**DATA PROVIDED:**
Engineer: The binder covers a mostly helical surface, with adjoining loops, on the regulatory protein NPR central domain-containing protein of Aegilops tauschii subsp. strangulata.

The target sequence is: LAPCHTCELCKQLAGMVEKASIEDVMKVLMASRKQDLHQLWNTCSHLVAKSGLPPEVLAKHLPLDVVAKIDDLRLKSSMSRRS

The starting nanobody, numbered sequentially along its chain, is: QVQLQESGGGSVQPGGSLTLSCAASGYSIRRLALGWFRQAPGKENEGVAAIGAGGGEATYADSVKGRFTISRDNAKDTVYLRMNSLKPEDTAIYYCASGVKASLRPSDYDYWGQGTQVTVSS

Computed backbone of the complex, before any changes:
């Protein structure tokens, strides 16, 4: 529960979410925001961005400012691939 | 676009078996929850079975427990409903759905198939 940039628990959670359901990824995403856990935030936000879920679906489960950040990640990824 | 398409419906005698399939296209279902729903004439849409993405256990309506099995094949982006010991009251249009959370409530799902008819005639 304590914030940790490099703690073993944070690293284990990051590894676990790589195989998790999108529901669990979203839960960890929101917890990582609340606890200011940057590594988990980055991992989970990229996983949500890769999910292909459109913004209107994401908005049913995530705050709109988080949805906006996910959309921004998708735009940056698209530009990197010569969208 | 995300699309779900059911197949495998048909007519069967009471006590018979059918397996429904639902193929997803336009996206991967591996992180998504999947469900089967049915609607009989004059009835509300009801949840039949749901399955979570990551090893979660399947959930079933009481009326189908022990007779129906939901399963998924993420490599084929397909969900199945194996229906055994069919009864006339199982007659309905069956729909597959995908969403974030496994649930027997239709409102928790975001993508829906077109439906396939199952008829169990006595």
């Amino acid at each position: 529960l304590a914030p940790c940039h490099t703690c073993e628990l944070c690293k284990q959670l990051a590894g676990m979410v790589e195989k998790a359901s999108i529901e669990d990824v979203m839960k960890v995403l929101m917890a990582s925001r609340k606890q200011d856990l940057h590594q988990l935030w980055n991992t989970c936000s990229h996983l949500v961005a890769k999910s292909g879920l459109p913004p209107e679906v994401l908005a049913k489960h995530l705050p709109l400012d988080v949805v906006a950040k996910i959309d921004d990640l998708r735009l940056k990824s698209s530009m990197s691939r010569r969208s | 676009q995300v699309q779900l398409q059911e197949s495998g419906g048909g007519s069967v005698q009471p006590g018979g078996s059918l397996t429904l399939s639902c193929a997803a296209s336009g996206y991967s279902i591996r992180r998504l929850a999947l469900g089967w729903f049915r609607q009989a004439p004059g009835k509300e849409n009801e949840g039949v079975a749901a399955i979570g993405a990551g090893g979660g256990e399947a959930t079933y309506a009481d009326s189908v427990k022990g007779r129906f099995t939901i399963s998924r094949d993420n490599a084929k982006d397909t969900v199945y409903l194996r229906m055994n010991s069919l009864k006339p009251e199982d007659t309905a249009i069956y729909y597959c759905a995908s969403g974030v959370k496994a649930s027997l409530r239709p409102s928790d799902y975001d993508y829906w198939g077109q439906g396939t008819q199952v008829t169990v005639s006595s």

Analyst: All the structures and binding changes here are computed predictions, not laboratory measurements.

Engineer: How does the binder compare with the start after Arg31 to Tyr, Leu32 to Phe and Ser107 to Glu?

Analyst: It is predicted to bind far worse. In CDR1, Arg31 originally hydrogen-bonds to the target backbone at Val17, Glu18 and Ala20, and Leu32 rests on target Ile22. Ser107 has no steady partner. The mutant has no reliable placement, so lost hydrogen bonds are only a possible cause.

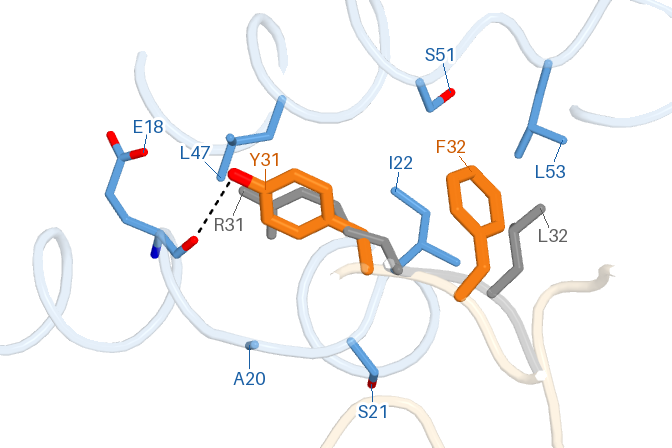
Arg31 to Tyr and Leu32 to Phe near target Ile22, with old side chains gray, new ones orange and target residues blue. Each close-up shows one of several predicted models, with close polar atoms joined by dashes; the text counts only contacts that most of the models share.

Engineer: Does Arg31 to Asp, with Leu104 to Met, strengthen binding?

**DIRECTIONS:** Select every line in the records above that contains the word "binder".

**ANSWER AREA:**
Engineer: The binder covers a mostly helical surface, with adjoining loops, on the regulatory protein NPR central domain-containing protein of Aegilops tauschii subsp. strangulata.
Engineer: How does the binder compare with the start after Arg31 to Tyr, Leu32 to Phe and Ser107 to Glu?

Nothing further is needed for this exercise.